The tool examines an individual’s literacy skills, study skills, maths skills, and working memory, offers tailored advice, guidance and strategies, and suggests onward referral for more specific guidance as appropriate.

Professor Amanda Kirby from the Dyscovery Centre at the University of Wales, and Professor Ian Smythe, a visiting professor at the University, are responsible for pioneering the tool. Speaking about the reasons for developing the tool, Professor Kirby says:
“There is extensive evidence that the way we learn can’t be compartmentalised into neat boxes and that specific learning difficulties usually overlap with one another. In order to support individuals the rationale is to gain a ‘whole’ picture of the individual’s strengths and difficulties. The profiler aims to assist with this.”

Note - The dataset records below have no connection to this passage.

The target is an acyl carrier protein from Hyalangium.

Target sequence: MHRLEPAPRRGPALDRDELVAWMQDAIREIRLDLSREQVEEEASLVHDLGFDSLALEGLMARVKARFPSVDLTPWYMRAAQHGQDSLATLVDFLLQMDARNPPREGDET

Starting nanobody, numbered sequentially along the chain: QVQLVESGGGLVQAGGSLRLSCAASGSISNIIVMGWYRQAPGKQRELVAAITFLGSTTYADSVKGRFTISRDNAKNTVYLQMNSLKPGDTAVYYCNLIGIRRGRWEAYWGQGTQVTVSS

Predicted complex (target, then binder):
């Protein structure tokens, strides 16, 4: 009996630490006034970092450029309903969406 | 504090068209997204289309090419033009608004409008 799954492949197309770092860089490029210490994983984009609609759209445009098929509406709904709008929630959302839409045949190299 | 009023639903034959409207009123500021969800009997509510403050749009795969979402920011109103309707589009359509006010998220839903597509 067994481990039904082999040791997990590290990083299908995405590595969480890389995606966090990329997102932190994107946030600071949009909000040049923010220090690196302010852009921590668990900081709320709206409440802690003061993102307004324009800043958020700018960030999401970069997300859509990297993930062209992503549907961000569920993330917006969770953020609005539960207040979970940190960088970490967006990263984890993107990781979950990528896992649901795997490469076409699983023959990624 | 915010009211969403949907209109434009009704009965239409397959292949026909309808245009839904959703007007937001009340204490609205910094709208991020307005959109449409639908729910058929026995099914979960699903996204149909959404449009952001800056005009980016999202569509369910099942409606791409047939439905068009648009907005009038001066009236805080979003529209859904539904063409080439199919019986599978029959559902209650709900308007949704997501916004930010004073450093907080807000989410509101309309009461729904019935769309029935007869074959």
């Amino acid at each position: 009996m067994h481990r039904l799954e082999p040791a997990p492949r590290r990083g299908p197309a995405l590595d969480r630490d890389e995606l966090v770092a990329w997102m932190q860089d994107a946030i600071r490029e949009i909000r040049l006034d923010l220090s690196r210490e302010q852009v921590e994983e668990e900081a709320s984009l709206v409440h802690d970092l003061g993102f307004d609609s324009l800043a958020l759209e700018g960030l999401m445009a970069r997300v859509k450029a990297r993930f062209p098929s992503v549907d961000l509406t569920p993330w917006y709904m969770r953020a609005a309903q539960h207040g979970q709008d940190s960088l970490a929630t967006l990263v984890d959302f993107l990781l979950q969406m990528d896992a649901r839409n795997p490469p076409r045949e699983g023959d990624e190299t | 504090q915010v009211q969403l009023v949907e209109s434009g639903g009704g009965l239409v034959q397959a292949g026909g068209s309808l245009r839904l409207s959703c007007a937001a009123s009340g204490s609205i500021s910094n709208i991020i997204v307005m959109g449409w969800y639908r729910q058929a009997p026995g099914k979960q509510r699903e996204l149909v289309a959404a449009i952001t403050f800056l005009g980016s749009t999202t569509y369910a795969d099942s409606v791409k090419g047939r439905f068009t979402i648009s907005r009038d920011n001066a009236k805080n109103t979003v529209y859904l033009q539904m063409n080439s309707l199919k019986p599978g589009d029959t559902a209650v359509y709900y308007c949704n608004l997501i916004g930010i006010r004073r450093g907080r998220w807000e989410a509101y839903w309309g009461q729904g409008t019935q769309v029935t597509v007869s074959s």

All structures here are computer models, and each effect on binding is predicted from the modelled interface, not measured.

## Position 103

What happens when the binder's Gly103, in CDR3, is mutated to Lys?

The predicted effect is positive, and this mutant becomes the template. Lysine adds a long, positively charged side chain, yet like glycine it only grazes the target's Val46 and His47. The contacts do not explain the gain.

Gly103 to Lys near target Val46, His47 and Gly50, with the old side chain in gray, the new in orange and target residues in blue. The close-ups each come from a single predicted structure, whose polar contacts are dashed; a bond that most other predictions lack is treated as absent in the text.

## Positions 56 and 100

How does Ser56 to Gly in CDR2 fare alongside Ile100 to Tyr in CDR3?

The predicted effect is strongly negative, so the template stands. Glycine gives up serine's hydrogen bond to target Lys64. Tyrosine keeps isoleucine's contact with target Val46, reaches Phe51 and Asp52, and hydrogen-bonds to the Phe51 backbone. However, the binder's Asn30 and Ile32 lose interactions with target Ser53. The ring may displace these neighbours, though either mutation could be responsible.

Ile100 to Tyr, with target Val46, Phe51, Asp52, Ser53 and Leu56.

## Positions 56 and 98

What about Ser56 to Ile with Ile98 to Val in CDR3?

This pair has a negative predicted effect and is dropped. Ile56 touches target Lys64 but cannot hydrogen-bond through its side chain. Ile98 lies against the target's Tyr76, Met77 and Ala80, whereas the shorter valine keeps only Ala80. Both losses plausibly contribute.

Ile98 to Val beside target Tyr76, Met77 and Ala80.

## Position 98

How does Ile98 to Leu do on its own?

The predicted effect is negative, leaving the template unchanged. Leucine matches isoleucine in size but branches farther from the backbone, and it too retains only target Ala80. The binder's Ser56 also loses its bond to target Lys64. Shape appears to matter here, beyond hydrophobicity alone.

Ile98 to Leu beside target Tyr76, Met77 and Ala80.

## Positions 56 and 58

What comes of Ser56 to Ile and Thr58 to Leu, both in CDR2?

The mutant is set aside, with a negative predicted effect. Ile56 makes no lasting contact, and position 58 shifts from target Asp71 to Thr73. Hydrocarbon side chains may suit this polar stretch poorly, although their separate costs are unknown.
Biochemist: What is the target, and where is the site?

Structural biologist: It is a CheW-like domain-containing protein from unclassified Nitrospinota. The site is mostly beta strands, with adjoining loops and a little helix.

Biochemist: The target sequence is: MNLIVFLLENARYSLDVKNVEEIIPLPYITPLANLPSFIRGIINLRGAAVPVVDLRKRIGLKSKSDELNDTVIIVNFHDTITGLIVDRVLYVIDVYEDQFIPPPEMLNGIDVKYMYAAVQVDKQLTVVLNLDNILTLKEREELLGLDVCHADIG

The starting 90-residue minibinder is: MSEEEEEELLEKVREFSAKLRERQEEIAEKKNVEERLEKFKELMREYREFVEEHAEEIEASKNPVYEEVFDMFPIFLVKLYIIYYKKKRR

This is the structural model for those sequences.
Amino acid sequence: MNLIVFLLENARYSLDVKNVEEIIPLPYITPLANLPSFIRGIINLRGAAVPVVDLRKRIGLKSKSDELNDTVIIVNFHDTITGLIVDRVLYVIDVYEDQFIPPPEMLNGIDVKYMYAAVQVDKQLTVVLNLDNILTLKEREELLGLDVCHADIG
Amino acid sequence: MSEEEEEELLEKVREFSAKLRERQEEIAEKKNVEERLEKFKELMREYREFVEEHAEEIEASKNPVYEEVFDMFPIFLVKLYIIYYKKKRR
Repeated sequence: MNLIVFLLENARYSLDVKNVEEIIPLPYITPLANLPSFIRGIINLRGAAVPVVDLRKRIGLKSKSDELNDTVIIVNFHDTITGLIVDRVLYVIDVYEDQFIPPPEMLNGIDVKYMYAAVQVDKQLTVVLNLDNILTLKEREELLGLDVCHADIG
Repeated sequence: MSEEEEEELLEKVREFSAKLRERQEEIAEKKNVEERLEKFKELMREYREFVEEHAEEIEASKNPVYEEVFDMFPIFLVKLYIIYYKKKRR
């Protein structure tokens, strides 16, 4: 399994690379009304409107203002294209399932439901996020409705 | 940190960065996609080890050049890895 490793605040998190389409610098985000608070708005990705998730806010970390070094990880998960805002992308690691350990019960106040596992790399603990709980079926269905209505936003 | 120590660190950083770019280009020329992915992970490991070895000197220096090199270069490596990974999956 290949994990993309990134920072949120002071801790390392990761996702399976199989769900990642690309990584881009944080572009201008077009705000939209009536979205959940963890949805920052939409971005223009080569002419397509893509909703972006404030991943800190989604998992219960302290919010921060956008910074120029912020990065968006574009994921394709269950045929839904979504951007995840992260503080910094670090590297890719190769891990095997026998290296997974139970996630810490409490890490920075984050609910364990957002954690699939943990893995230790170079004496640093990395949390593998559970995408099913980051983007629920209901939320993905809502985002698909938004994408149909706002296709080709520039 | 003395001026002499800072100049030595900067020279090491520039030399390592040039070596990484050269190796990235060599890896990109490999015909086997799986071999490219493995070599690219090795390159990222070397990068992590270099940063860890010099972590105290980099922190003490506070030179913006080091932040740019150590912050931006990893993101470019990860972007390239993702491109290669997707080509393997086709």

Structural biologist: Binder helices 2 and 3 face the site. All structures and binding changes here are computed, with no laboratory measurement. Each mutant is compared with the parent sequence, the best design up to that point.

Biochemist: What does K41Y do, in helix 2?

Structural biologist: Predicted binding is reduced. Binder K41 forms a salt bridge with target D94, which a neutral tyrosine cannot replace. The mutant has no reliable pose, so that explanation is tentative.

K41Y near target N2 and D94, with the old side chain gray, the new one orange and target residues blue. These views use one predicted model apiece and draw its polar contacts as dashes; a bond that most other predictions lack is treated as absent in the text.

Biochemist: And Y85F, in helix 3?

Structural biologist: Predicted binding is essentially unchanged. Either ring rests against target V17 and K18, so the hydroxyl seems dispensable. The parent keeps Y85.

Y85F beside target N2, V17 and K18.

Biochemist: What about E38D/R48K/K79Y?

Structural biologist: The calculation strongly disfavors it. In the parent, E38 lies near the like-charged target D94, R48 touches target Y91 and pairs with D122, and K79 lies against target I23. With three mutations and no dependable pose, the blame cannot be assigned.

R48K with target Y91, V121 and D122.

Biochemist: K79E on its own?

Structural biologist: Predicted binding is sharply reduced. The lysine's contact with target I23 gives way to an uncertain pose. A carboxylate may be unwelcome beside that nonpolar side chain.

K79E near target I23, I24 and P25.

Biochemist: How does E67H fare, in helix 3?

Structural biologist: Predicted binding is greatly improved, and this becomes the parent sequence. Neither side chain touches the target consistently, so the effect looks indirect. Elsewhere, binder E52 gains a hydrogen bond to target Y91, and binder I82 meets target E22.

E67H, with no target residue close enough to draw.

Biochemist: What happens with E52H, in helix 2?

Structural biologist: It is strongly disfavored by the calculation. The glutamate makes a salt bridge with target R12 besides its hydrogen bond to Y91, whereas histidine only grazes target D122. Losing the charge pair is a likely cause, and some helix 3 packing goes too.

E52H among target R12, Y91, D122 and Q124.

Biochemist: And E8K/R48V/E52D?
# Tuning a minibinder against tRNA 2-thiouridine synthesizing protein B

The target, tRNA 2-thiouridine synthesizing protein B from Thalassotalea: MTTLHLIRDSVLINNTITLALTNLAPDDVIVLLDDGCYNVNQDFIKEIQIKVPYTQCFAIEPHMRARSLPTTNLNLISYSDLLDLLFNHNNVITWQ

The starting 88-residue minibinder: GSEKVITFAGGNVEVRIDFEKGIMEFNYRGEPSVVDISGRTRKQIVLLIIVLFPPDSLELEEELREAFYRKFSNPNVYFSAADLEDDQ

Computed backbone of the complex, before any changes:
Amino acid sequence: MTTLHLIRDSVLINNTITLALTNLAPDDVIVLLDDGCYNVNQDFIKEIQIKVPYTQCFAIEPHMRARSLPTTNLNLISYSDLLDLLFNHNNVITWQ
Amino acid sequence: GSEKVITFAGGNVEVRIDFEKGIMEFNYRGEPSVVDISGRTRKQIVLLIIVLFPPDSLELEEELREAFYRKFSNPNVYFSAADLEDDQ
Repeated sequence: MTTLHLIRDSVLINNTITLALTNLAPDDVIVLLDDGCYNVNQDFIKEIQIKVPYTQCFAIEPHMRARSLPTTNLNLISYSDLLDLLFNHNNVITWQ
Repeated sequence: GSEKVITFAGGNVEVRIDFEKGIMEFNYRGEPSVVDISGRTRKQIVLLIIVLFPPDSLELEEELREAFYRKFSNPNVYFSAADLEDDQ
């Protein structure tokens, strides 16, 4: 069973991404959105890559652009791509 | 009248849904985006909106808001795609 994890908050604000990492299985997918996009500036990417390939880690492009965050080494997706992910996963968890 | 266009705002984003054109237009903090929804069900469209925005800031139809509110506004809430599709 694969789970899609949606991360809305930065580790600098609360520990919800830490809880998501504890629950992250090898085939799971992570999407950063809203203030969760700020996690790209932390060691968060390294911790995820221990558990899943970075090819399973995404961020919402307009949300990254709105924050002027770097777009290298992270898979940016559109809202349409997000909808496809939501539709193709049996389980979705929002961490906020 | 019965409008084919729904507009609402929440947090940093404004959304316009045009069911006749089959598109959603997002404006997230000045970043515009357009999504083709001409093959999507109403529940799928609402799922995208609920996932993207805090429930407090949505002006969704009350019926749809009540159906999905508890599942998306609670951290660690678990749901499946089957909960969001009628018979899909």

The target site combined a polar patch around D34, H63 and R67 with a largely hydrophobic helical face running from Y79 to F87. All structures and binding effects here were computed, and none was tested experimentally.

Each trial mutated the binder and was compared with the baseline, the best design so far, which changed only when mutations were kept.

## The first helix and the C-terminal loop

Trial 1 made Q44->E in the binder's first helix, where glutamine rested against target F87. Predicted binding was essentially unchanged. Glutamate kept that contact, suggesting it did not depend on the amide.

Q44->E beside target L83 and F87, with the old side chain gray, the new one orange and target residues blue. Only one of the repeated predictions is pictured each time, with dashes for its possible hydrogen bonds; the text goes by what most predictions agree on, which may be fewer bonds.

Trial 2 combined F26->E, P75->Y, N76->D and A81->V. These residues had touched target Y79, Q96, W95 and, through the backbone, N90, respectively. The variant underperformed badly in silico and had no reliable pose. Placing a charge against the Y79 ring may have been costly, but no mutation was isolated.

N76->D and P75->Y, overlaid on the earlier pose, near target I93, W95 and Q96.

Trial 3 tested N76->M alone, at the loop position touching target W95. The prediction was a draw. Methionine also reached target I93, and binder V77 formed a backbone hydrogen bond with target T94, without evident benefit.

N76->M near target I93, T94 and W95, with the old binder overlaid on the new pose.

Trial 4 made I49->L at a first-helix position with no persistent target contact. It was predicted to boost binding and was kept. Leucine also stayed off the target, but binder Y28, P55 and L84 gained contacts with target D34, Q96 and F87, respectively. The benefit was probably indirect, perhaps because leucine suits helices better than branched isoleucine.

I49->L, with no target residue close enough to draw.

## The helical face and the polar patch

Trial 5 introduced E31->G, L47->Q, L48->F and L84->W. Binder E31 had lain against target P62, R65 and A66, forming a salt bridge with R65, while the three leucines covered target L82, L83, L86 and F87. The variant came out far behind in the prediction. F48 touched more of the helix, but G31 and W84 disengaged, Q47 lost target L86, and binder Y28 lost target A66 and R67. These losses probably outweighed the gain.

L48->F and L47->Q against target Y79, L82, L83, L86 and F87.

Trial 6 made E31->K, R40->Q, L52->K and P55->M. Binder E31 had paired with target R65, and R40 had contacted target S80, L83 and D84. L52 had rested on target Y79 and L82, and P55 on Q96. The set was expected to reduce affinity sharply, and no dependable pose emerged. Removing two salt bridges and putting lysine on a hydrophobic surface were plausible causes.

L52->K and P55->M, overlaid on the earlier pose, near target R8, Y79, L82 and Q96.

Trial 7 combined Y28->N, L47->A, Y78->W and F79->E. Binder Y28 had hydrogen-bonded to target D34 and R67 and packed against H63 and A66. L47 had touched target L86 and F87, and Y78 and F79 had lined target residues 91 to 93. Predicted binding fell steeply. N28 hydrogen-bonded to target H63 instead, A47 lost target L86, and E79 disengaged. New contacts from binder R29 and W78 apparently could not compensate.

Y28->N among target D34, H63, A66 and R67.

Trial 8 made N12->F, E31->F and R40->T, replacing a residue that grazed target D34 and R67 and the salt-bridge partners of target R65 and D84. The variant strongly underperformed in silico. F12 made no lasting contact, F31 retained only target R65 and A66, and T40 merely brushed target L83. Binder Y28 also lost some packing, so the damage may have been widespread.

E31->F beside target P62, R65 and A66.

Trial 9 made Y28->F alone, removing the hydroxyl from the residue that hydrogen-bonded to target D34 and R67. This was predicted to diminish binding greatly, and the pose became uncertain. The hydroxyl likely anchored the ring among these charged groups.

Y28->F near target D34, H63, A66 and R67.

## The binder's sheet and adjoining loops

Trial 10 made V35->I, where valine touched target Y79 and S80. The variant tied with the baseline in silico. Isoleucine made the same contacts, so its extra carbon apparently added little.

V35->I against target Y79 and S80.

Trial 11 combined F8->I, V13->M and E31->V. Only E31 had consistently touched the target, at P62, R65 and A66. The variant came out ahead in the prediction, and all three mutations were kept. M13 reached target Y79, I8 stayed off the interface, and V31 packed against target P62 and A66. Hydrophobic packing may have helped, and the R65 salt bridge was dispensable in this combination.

Dawn Duffin, National Learning Network’s Head of Learning and Assessment Services, comments:
“Failure to identify a person’s strengths and weaknesses inevitably leads to poor performance in school, college and in work, and leads to frustration for everyone concerned. But it doesn’t have to be like this. The Do It Profiler looks at potential difficulties in the areas of reading and writing, motor co-ordination, as well as in attention and behaviour, and in social and communication skills.

“While it is not a diagnostic tool, it does provide a holistic picture of the individual’s learning profile and provides an indication of difficulties which can be related to dyslexia, Aspergers, Attention Deficit Hyperactivity Disorder and dyspraxia. The exercise can be undertaken in around 30 minutes and, in providing instant feedback, avoids what might otherwise be time-consuming and resource intensive assessment. It can be such a huge relief for people to finally find out some answers to particular issues for them.”